The ransomware exploits a vulnerability in Microsoft Windows that was purportedly identified by the U.S. National Security Agency for its own intelligence-gathering purposes. Hackers said they stole the tools from the NSA and dumped them on the internet.
A malware tracking map showed “WannaCry” infections were widespread. Britain canceled or delayed treatments for thousands of patients. Train systems were hit in Germany and Russia, and phone companies in Madrid and Moscow. Renault’s futuristic assembly line in Slovenia, where rows of robots weld car bodies together, was stopped cold. In Brazil, the social security system had to disconnect its computers and cancel public access.
But while FedEx Corp. reported that its Windows computers were “experiencing interference” from malware — it wouldn’t say if it had been hit by the ransomware — other impacts in the U.S. were not readily apparent on Saturday.
The worldwide effort to extort cash from computer users spread so widely that Microsoft quickly changed its policy, making security fixes for this vulnerability available for free for the older Windows systems still used by millions of individuals and smaller businesses.
Britain’s home secretary said one in five of 248 National Health Service groups had been hit. Home Secretary Amber Rudd said all but six of the NHS trusts back to normal Saturday.
The U.K.’s National Cyber Security Center was “working round the clock” to restore vital health services, while urging people to update security software fixes, run anti-virus software and back up their data elsewhere.
All this may be just a taste of what’s coming, another cyber security expert warned.
Computer users worldwide — and everyone else who depends on them — should assume that the next big “ransomware” attack has already been launched, and just hasn’t manifested itself yet, said Ori Eisen, founder of the Trusona cybersecurity firm in Scottsdale, Arizona.
The attack held hospitals and other entities hostage by freezing computers, encrypting data and demanding money through online bitcoin payments. But it appears to be “low-level” stuff, Eisen said Saturday, given the amount of ransom demanded — $300 at first, rising to $600 before it destroys files hours later.
This is already believed to be the biggest online extortion attack ever recorded, disrupting services in nations as diverse as the U.S., Ukraine, Brazil, Spain and India. Europol, the European Union’s police agency, said the onslaught was at “an unprecedented level and will require a complex international investigation to identify the culprits.”
Huss and others were calling MalwareTech a hero on Saturday, with Huss adding that the global cybersecurity community was working “as a team” to stop the infections from spreading.

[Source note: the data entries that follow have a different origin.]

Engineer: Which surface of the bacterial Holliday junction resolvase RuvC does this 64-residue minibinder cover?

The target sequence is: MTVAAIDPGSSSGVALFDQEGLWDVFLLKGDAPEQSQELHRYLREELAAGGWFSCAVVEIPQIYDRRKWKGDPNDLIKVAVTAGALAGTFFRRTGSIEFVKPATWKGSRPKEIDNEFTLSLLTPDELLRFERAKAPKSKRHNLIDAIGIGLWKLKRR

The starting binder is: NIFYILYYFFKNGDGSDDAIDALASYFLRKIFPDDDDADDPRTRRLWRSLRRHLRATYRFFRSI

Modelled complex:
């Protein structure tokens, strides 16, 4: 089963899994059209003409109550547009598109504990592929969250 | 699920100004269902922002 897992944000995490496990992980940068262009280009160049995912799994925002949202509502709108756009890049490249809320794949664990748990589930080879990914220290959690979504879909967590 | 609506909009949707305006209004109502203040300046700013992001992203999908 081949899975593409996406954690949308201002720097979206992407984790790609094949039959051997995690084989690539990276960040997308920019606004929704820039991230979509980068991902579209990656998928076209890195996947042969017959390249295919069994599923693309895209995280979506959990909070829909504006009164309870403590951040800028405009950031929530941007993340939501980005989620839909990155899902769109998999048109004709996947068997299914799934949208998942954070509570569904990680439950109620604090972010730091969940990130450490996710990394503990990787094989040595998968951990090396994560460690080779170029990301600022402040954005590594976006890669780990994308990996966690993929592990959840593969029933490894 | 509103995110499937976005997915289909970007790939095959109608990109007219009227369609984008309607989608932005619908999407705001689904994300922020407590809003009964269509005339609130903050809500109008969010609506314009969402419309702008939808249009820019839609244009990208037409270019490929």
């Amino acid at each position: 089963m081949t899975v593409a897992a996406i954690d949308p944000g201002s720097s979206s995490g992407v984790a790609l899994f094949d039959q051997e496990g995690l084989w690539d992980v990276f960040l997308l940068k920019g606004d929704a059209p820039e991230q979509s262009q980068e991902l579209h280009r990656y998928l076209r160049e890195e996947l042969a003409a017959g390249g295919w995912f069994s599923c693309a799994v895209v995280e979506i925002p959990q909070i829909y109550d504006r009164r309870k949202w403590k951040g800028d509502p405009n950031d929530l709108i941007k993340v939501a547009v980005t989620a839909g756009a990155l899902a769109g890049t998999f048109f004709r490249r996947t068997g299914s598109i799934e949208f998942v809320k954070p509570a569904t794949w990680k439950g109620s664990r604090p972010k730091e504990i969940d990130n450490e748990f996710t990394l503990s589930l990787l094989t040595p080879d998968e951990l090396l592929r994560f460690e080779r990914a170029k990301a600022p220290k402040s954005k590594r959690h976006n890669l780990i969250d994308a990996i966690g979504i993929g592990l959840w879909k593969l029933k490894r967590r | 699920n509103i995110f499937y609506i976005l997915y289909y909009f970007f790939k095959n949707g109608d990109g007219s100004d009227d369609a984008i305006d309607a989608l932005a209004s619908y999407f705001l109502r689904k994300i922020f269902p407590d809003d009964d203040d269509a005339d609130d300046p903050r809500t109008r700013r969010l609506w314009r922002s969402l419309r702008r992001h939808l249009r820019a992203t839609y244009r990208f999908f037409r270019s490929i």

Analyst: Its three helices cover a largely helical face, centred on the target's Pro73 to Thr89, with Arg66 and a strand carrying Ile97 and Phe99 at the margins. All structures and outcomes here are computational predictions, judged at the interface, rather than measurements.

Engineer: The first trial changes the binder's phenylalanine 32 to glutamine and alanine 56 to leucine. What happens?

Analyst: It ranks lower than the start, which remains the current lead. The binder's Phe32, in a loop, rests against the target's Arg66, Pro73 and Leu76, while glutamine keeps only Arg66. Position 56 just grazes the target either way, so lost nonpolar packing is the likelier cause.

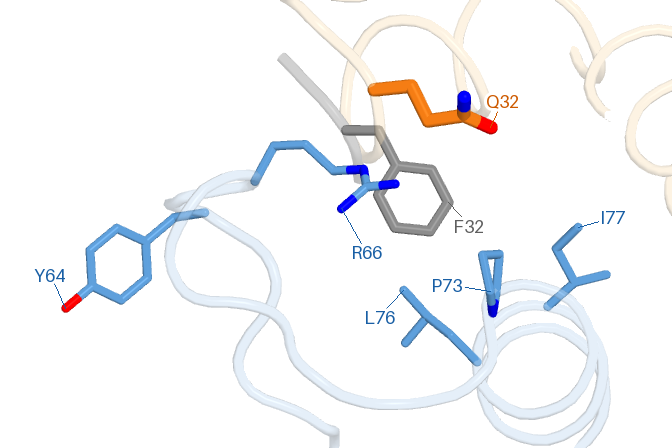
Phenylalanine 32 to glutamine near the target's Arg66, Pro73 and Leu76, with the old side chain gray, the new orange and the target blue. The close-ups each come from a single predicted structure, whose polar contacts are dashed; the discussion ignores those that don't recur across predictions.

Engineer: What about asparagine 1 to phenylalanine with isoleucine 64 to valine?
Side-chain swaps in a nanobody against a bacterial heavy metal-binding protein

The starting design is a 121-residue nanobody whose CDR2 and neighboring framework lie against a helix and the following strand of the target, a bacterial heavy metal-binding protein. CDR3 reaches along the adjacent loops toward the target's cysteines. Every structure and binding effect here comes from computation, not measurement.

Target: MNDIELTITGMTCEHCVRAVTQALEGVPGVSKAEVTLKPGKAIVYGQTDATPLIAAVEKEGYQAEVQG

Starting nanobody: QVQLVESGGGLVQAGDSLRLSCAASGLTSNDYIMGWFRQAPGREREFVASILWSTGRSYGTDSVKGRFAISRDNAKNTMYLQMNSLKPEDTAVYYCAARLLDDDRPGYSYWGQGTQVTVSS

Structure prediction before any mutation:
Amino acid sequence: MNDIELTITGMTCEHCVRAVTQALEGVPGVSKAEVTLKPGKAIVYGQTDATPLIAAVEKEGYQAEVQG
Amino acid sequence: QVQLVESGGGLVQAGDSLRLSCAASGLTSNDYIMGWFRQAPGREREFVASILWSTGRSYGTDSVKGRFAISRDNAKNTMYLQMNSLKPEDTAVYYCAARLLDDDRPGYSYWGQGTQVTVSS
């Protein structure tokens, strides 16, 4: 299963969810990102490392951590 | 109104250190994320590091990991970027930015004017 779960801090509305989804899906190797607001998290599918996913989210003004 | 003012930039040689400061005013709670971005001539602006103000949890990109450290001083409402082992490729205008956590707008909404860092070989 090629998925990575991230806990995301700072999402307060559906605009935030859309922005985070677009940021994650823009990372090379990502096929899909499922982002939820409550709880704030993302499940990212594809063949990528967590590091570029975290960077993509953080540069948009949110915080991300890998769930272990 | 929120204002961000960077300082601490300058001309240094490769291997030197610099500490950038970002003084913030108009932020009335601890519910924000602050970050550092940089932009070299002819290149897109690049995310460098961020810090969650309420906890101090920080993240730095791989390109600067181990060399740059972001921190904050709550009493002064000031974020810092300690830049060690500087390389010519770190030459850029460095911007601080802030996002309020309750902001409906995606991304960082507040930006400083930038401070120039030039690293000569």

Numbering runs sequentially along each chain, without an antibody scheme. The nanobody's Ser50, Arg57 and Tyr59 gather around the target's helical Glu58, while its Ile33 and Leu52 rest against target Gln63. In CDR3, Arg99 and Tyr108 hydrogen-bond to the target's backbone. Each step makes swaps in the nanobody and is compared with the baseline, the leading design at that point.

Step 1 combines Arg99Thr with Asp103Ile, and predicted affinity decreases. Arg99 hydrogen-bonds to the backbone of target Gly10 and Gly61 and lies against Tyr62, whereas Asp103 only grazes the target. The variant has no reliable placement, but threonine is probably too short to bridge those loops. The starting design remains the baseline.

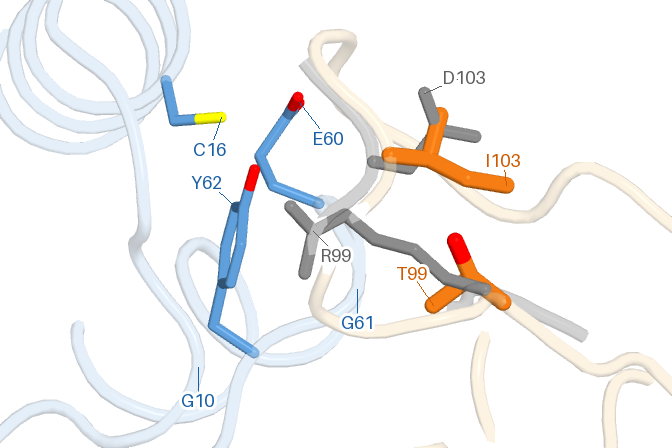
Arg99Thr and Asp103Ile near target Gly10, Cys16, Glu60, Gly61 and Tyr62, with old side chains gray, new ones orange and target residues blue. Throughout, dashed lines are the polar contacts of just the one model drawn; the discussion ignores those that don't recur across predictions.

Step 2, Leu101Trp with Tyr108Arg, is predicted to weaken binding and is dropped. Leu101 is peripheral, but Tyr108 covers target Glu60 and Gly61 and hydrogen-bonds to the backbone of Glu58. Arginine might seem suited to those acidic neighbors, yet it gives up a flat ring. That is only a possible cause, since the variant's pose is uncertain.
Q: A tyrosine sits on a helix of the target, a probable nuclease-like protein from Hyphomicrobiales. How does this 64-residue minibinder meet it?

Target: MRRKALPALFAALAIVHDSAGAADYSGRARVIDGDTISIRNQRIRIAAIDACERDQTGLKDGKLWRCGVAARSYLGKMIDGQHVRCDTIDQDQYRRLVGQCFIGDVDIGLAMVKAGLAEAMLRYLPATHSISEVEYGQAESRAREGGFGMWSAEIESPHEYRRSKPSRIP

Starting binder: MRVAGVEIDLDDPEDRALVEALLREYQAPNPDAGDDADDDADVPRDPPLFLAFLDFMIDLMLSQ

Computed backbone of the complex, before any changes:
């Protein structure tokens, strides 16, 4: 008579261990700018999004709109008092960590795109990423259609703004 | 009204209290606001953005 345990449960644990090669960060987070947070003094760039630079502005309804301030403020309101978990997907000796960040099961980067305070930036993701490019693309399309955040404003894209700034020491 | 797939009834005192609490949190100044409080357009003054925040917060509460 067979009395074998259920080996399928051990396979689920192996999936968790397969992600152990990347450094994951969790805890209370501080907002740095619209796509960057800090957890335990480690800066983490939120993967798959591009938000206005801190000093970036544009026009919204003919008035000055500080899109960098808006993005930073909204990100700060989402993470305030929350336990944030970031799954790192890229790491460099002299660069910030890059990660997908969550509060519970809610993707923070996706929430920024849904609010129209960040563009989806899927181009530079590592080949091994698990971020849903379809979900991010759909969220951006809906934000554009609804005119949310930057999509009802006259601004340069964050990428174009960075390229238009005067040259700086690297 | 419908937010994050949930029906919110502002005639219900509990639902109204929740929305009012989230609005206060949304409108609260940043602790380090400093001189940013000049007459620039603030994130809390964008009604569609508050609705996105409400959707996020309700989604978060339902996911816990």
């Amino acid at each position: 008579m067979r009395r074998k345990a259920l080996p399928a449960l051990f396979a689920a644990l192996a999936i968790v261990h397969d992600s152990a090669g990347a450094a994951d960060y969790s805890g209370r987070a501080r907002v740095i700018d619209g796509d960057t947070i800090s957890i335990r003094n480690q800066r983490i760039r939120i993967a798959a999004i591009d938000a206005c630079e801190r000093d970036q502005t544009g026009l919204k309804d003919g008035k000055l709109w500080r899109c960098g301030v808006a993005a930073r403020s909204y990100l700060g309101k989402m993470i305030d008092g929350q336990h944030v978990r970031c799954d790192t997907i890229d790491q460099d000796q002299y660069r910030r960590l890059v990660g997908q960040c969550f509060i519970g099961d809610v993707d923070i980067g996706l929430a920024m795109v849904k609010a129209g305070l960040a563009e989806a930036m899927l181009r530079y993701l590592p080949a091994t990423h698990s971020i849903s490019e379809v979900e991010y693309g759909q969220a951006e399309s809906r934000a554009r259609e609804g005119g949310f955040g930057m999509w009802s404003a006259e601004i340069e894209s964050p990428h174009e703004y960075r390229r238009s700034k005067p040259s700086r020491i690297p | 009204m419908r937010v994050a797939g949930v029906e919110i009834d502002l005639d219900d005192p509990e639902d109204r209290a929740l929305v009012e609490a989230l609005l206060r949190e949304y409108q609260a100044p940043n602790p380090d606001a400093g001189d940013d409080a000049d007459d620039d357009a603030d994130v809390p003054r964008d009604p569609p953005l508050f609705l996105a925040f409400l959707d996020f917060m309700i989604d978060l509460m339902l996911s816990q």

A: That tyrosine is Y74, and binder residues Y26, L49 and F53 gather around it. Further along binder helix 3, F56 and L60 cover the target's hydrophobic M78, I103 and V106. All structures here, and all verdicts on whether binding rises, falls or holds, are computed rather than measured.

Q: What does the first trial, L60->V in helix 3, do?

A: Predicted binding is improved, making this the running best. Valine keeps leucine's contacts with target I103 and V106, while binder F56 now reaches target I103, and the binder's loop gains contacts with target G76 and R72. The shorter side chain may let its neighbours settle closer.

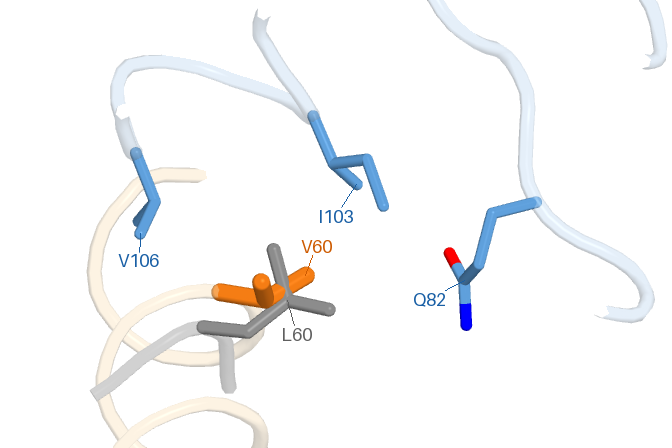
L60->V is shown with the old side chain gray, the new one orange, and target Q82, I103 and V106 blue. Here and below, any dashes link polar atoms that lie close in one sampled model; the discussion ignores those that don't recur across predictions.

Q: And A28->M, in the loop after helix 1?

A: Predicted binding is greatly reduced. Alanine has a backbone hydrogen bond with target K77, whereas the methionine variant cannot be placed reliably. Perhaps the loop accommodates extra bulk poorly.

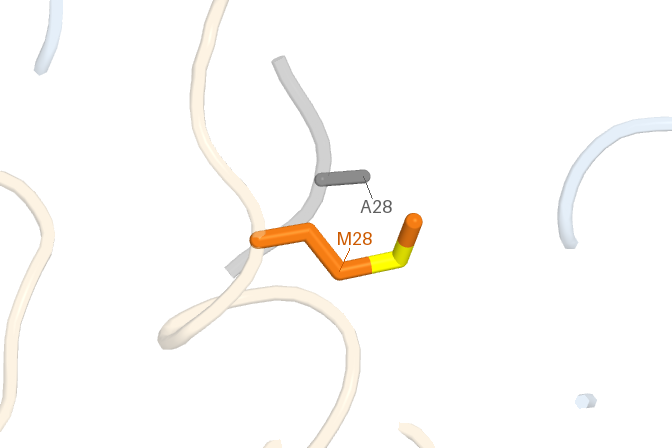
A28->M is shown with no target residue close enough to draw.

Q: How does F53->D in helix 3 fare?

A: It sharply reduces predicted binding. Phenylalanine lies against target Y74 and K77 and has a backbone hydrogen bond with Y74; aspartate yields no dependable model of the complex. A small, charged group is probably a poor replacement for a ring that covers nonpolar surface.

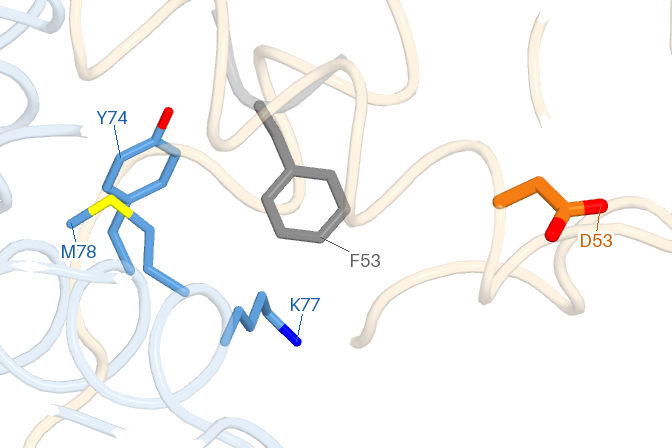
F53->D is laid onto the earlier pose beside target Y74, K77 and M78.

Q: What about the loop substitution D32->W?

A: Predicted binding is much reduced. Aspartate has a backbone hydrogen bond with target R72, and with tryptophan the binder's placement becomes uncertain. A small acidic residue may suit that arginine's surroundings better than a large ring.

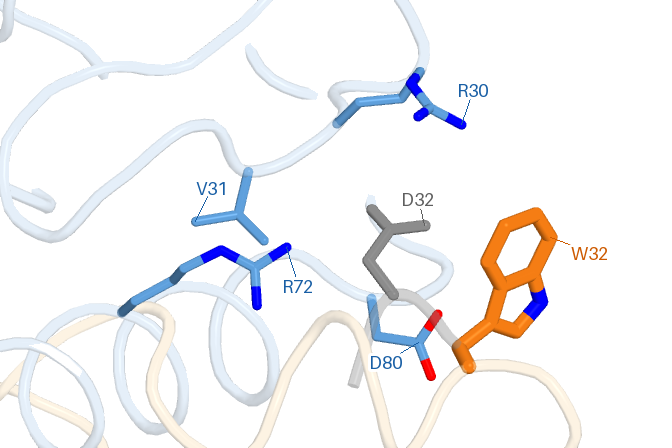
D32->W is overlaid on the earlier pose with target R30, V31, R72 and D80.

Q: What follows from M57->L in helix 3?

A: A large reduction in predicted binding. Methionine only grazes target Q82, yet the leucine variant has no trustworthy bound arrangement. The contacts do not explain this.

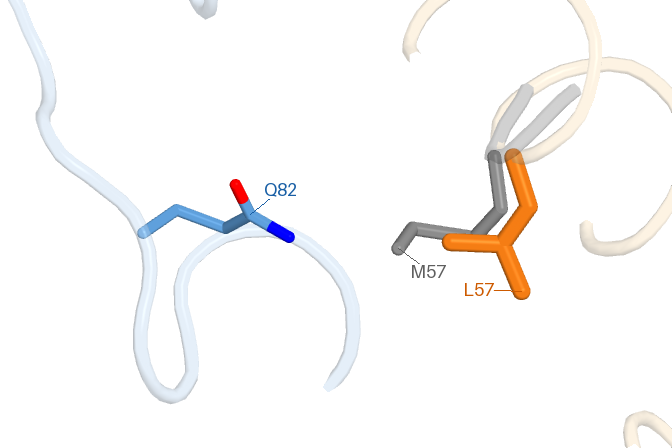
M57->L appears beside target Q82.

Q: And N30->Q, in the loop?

“I think the security industry as a whole should be considered heroes,” he said.
But he also said he’s concerned the authors of the malware could re-release it — perhaps in the next few days or weeks — without a kill switch or with a better one, or that copycats could mimic the attack.
The MalwareTech researcher agreed that the threat hasn’t disappeared.
“One thing that is very important to note is our sinkholing only stops this sample and there is nothing stopping them removing the domain check and trying again, so it’s incredibly important that any unpatched systems are patched as quickly as possible,” he warned.
The kill switch also couldn’t help those already infected. Short of paying, options for these individuals and companies are usually limited to recovering data files from a backup, if available, or living without them.
Security experts said it appeared to be caused by a self-replicating piece of software that enters companies when employees click on email attachments, then spreads quickly as employees share documents.
The security holes it exploits were disclosed weeks ago by TheShadowBrokers, a mysterious hacking group. Microsoft swiftly released software “patches” to fix those holes, but many users still haven’t installed updates or still use older versions of Windows.
Burnett reported from Chicago and Breed from Raleigh, North Carolina. AP reporter Jim Heintz contributed from Moscow.